Is it possible that the consensus around what caused the Great Recession is almost entirely wrong? It has happened before. Just as Milton Friedman and Anna Schwartz led the economics community in the 1960s to reevaluate its view of what caused the Great Depression, the same may be happening now to economists’ understanding of the first economic crisis of this century.
Without relitigating the problems of housing markets and banking crises, monetary economist Scott Sumner argues that the Great Recession came down to one thing: nominal GDP, the sum of all nominal spending in the economy, which the Federal Reserve erred in allowing to plummet. The Money Illusion: Market Monetarism, the Great Recession, and the Future of Monetary Policy is an end-to-end case for this school of thought, known as market monetarism, written by its leading voice in economics. Based almost entirely on standard macroeconomic concepts, this highly accessible text lays the groundwork for a simple yet fundamentally radical understanding of how monetary policy can work best: by providing a stable environment for a market economy to flourish.
About the Author
Scott Sumner is the Ralph G. Hawtrey Chair of Monetary Policy at the Mercatus Center at George Mason University. He is also professor emeritus at Bentley University and research fellow at the Independent Institute. In his writing and research, Sumner specializes in monetary policy, the role of the international gold market in the Great Depression, and the history of macroeconomic thought.

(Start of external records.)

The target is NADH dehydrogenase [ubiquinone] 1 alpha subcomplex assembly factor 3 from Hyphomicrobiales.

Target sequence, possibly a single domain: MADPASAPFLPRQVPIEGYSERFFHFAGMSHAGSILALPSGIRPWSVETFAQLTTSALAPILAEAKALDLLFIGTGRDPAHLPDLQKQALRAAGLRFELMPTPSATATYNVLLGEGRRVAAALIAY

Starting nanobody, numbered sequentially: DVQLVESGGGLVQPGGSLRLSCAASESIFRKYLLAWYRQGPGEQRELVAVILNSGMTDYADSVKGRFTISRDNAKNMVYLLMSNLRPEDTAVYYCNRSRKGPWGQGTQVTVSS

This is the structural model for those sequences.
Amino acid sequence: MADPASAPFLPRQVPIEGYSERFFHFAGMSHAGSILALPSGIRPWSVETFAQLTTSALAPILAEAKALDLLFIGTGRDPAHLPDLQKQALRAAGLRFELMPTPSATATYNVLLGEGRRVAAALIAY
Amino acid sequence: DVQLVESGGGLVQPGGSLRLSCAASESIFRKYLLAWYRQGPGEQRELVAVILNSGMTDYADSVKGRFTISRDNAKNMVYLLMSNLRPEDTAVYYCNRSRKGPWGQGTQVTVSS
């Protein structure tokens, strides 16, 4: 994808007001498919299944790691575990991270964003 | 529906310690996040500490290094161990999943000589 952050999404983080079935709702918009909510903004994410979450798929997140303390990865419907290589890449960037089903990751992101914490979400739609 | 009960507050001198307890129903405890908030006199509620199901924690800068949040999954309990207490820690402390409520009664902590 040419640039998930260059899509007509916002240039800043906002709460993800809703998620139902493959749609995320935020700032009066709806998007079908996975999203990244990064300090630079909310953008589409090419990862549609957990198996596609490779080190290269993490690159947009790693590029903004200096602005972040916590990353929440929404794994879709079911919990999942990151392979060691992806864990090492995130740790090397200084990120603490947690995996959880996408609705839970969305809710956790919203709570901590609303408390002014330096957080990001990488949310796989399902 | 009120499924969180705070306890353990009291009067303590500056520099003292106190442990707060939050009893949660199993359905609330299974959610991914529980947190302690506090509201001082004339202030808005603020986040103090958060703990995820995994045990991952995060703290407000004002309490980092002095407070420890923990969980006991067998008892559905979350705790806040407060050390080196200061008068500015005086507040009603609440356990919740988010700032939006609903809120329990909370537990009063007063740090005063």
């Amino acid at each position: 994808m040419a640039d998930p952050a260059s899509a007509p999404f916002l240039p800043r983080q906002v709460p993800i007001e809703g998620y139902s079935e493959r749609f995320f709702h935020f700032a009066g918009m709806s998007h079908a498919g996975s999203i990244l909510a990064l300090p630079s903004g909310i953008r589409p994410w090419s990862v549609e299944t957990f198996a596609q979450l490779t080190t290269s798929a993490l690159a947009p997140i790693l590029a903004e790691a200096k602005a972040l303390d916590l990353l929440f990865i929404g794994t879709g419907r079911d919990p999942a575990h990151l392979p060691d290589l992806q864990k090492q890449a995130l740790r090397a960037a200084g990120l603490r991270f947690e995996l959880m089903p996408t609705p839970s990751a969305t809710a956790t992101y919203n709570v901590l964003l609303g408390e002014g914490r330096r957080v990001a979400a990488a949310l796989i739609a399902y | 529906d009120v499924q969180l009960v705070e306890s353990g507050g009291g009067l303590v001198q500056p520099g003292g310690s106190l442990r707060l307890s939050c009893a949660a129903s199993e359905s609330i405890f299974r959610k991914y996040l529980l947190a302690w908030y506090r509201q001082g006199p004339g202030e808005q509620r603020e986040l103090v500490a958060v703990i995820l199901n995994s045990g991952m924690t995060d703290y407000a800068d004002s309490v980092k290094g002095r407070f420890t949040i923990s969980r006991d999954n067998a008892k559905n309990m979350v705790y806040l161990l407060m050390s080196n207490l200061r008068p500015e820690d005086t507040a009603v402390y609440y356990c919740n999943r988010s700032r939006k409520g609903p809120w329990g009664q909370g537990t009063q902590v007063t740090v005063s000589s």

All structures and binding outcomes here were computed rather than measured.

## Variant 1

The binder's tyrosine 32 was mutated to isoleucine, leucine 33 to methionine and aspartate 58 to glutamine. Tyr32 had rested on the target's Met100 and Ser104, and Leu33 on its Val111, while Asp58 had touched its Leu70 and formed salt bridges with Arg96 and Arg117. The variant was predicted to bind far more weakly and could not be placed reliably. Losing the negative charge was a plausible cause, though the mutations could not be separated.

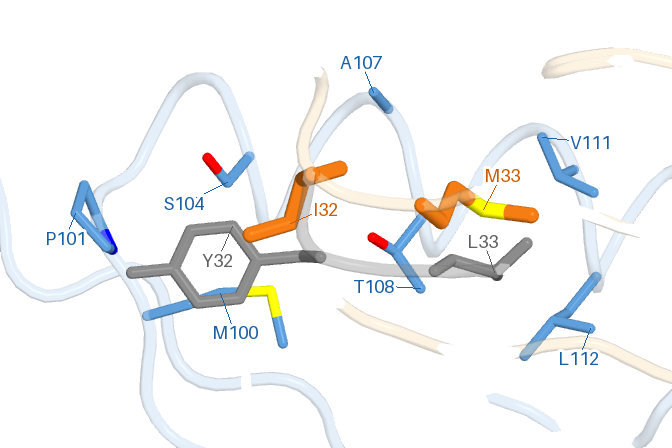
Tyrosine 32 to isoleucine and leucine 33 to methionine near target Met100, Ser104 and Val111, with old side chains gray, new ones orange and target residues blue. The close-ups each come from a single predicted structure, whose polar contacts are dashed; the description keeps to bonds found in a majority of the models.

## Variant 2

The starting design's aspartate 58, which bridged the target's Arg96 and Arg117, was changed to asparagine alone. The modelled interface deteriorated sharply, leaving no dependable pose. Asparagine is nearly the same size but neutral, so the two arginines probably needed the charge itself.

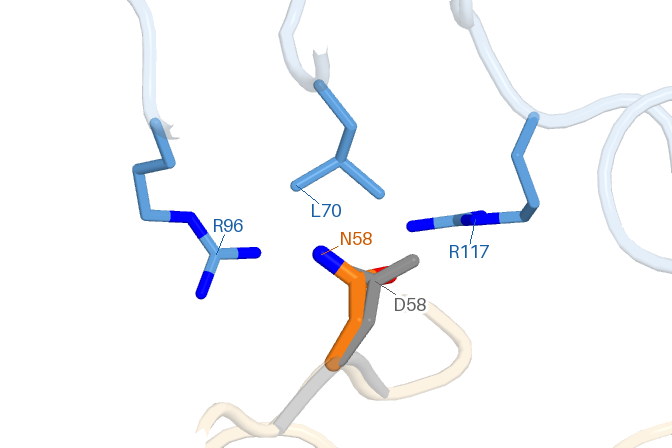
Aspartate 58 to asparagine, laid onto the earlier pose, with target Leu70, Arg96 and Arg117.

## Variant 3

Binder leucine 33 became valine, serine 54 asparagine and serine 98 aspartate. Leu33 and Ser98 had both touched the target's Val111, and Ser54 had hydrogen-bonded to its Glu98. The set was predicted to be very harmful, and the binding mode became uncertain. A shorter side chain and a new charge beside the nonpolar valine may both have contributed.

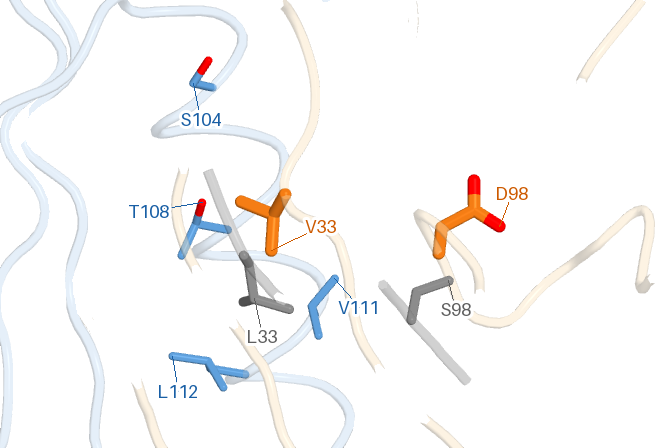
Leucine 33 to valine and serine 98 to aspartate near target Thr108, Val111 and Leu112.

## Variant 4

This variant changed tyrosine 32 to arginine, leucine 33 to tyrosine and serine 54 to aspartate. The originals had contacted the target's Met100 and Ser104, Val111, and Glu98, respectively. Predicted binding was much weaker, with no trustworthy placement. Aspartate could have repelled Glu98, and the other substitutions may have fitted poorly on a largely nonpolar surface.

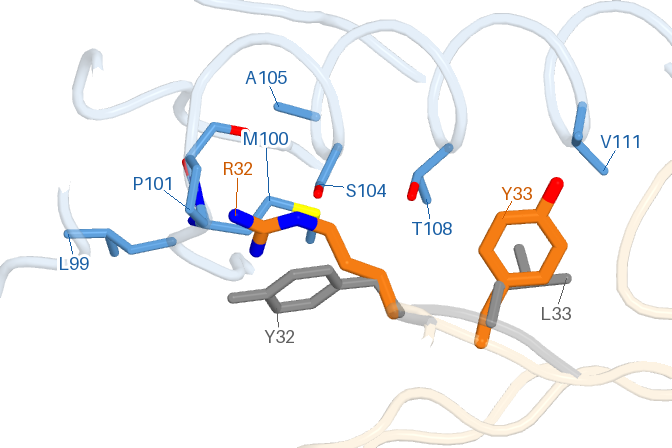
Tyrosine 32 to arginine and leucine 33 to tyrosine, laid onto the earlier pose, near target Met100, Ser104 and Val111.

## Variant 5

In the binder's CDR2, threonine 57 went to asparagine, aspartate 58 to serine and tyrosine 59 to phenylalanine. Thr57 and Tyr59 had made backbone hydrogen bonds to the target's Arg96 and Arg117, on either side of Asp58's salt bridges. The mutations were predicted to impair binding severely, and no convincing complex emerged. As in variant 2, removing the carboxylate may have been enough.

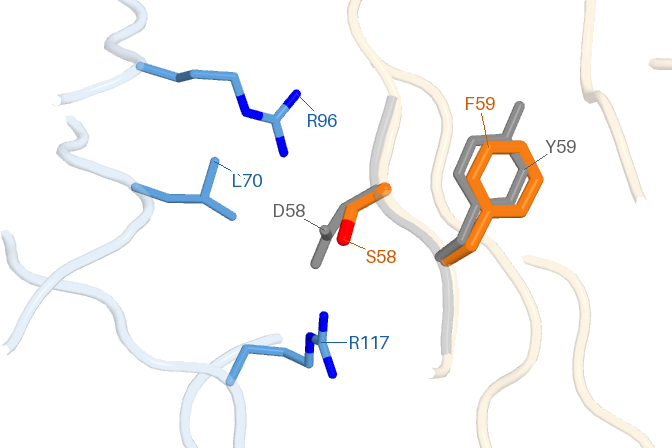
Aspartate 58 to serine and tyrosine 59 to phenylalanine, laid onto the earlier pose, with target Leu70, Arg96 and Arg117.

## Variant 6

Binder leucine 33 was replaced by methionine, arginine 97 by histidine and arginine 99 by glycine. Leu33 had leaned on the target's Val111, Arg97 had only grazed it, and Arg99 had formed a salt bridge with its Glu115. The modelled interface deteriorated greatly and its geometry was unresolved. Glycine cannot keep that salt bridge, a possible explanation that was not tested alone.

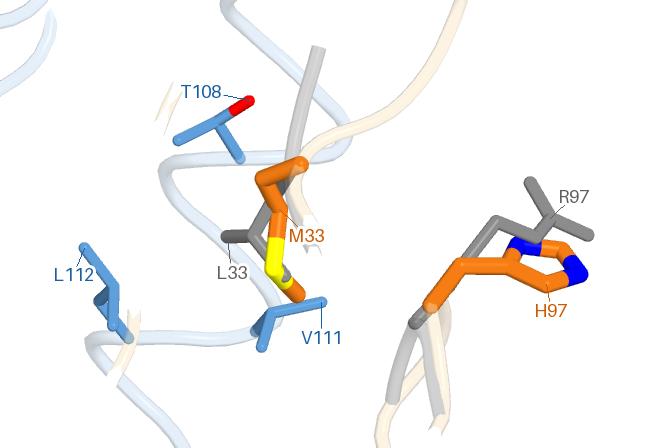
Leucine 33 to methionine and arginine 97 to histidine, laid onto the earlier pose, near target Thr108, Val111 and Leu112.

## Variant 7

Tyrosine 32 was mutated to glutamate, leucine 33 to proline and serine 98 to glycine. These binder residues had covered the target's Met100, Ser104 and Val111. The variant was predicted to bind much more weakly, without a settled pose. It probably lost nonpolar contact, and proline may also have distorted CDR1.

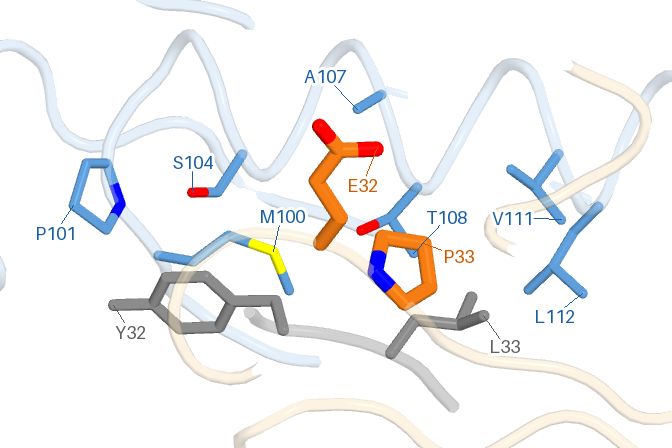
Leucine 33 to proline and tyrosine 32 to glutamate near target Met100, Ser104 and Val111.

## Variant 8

Named by Foreign Policy magazine in 2012 as one of the “top 100 global thinkers,” Sumner has published papers in academic journals including the Journal of Political Economy, Economic Inquiry, and the Journal of Money, Credit, and Banking. He is author of the popular economics blog The Money Illusion and a contributor to EconLog. His work has appeared in media outlets nationwide and beyond, including the New York Times, Wall Street Journal, BBC, CNBC, Economist, Financial Times, Politico, National Interest, and The American.
Sumner received his PhD and MA in economics from the University of Chicago and his BA in economics from the University of Wisconsin.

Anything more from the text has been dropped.